Pull-out strength of thin perfobond connectors and C-ties in steel-concrete-steel sandwich composite structures

Abstract

Due to the remarkable mechanical property, short construction period, and labor-saving features, steel-concrete-steel (SCS) sandwich composite structures are widely used in assembled buildings, modularized immersed tunnels, and bridge cable pylons. In SCS sandwich structures, sufficient pull-out resistance in connectors is necessary to effectively prevent outward buckling of the outer steel faceplates. However, the existing connectors remain deficient in terms of load bearing capacity, ductility, and construction convenience.

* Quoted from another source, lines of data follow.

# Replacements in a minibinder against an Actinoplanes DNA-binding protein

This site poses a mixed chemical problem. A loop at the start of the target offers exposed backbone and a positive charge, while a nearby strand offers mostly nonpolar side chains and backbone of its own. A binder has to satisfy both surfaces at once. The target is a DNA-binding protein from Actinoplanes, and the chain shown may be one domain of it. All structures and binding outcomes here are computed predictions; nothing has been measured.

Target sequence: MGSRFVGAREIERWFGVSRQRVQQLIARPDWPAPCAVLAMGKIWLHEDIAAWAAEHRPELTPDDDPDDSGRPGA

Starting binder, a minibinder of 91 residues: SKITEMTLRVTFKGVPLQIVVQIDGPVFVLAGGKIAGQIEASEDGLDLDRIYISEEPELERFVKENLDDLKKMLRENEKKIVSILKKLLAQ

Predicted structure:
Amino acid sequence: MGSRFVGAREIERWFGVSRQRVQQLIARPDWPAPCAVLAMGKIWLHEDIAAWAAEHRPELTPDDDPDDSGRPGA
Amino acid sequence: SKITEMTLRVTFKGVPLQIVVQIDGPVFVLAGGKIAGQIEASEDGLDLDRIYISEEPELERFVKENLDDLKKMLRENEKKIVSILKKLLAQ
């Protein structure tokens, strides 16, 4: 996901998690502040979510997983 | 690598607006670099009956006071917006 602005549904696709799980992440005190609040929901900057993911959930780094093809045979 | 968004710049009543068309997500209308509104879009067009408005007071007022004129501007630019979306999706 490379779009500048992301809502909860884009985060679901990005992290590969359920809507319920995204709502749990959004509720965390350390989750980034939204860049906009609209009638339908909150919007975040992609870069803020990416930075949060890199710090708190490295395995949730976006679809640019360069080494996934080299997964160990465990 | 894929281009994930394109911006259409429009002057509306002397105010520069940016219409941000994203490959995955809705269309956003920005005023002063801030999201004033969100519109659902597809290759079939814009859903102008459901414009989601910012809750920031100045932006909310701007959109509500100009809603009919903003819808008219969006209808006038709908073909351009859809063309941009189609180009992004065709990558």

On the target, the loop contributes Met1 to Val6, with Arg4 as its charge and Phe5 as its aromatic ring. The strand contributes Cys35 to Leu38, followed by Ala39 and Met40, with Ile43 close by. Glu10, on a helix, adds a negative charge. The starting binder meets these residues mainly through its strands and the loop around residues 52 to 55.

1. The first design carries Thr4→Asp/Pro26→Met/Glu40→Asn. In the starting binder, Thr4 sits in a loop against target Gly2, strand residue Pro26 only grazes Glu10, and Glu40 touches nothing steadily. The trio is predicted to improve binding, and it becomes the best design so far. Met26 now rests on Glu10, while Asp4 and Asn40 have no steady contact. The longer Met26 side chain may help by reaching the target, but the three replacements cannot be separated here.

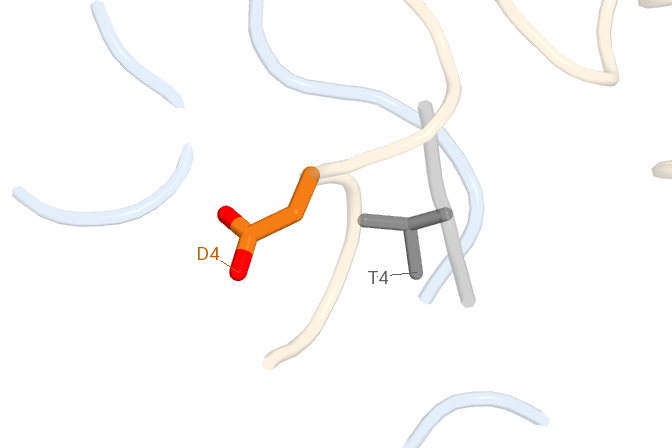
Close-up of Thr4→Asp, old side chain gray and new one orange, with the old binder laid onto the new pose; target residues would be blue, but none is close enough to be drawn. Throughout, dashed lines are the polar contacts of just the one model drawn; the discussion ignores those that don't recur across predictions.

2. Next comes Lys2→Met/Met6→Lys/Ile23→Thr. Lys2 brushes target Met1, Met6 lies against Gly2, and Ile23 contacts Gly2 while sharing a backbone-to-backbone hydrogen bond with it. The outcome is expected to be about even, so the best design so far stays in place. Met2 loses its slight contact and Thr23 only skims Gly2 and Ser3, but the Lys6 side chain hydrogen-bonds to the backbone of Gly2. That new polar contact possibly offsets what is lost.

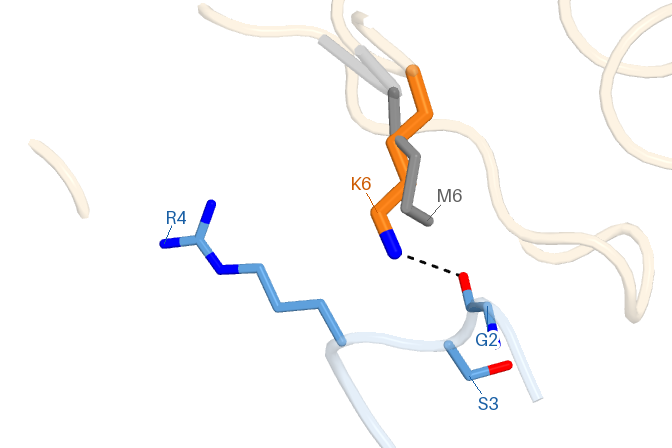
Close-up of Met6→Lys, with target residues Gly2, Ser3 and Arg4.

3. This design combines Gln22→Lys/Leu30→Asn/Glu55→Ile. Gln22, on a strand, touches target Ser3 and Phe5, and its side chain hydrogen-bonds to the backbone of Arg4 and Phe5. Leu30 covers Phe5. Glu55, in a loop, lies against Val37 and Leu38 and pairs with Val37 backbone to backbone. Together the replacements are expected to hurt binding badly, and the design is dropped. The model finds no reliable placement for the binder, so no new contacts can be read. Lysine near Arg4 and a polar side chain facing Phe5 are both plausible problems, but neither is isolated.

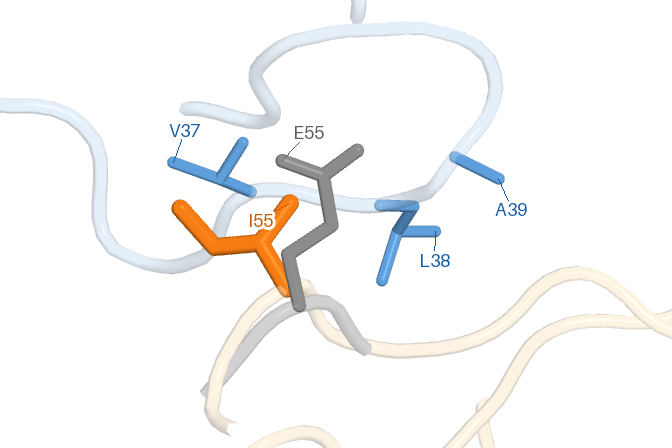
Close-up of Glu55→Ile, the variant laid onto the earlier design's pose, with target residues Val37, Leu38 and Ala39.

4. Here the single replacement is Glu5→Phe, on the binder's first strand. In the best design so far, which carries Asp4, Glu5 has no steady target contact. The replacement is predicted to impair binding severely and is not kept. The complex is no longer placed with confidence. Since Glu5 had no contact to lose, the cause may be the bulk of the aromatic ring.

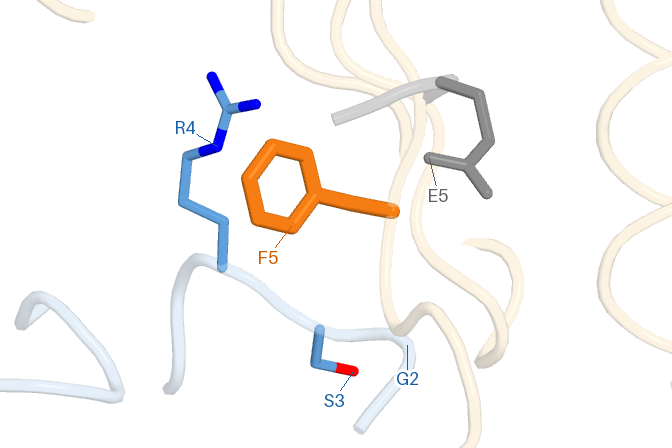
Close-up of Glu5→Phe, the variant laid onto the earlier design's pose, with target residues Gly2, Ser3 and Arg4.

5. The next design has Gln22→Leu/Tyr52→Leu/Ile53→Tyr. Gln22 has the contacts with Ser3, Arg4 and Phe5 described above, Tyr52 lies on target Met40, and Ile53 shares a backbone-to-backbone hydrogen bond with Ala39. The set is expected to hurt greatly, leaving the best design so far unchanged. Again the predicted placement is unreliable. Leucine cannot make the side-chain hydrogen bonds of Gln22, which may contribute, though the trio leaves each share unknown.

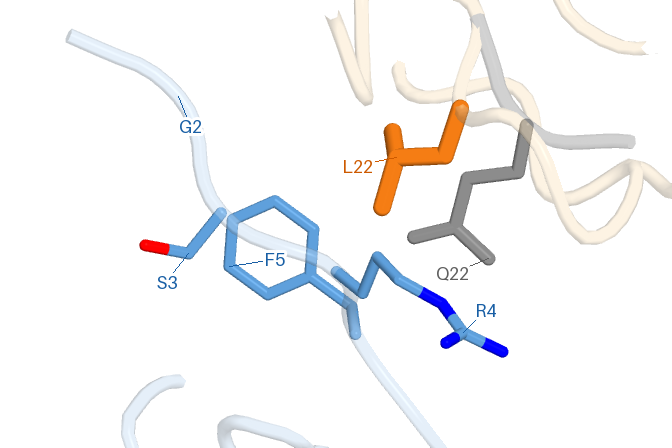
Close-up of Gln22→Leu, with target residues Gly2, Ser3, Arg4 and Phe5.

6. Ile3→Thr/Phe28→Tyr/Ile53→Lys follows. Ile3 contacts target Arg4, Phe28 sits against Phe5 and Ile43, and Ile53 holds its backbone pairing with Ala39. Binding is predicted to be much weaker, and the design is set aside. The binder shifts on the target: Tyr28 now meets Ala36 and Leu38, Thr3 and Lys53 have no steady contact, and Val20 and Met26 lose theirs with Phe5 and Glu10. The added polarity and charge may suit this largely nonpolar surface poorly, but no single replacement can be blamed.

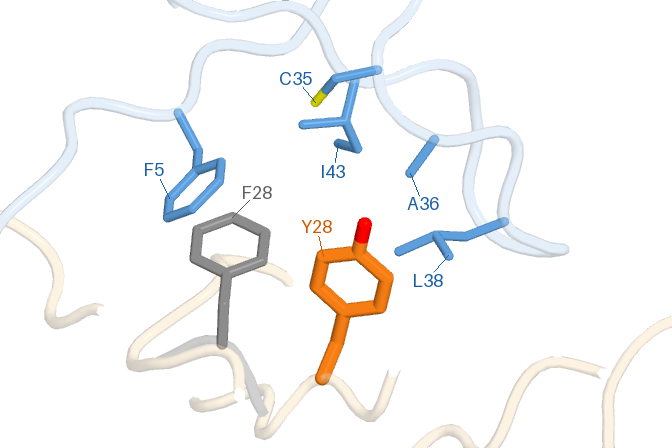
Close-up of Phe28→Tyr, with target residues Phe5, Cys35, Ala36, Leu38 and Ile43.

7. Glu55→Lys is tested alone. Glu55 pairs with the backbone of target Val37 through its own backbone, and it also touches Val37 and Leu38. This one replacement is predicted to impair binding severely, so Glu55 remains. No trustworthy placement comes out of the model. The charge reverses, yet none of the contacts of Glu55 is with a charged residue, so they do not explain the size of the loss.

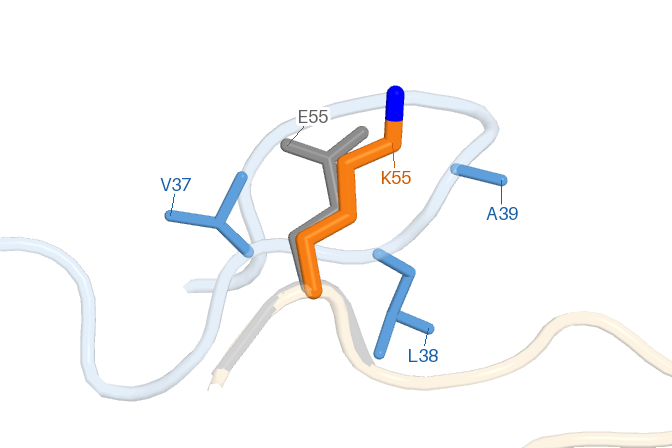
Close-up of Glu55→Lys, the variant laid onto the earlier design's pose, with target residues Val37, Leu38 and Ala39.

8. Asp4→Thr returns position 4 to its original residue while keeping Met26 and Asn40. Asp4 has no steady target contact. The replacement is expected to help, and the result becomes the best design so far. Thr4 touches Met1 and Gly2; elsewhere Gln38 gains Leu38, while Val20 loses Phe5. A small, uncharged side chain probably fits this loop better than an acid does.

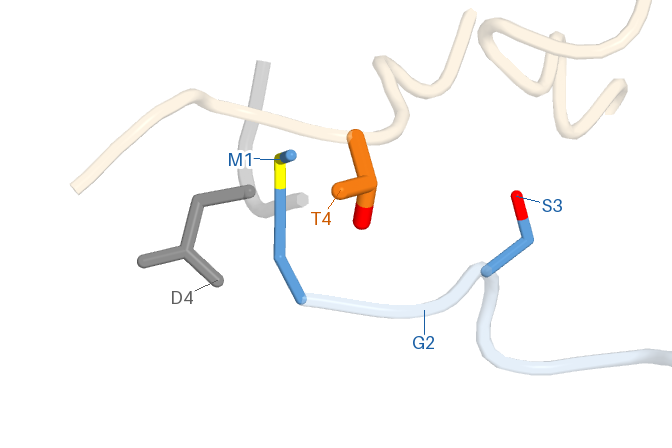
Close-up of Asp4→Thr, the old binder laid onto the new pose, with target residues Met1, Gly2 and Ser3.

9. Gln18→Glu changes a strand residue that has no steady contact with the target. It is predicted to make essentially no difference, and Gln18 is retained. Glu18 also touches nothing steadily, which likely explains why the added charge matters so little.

A novel type of connector named thin perfobond connector and C-tie (PBL-CT) was proposed to address these problems in this paper. While retaining the superior shear performance of traditional perfobond connectors (PBLs), the addition of C-ties in PBL-CTs enhances structural shear resistance. Through 18 monotonic pull-out tests, the pull-out performance of shallow-embedded thin PBL-CTs was investigated. Test results revealed that the primary failure mode of shallow-embedded thin PBLs was cracking of the surrounding concrete, with C-ties significantly improving the pull-out performance and shifting the failure mode to a combination of concrete breakout and perforated rib rupture. A nonlinear finite element (FE) model was developed and calibrated to conduct parameter analyses on concrete strength, embedment depth, and perforated rib parameters. This led to the establishment of a mixed failure model for shallow-embedded thin PBL-CTs. The ultimate pull-out bearing capacity was found to comprise two components: the pull-out resistance of the concrete cone and the shear resistance of the perforated rib. A regression-based prediction formula was derived, providing accurate and conservative predictions of the ultimate pull-out bearing capacity of shallow-embedded thin PBL-CTs.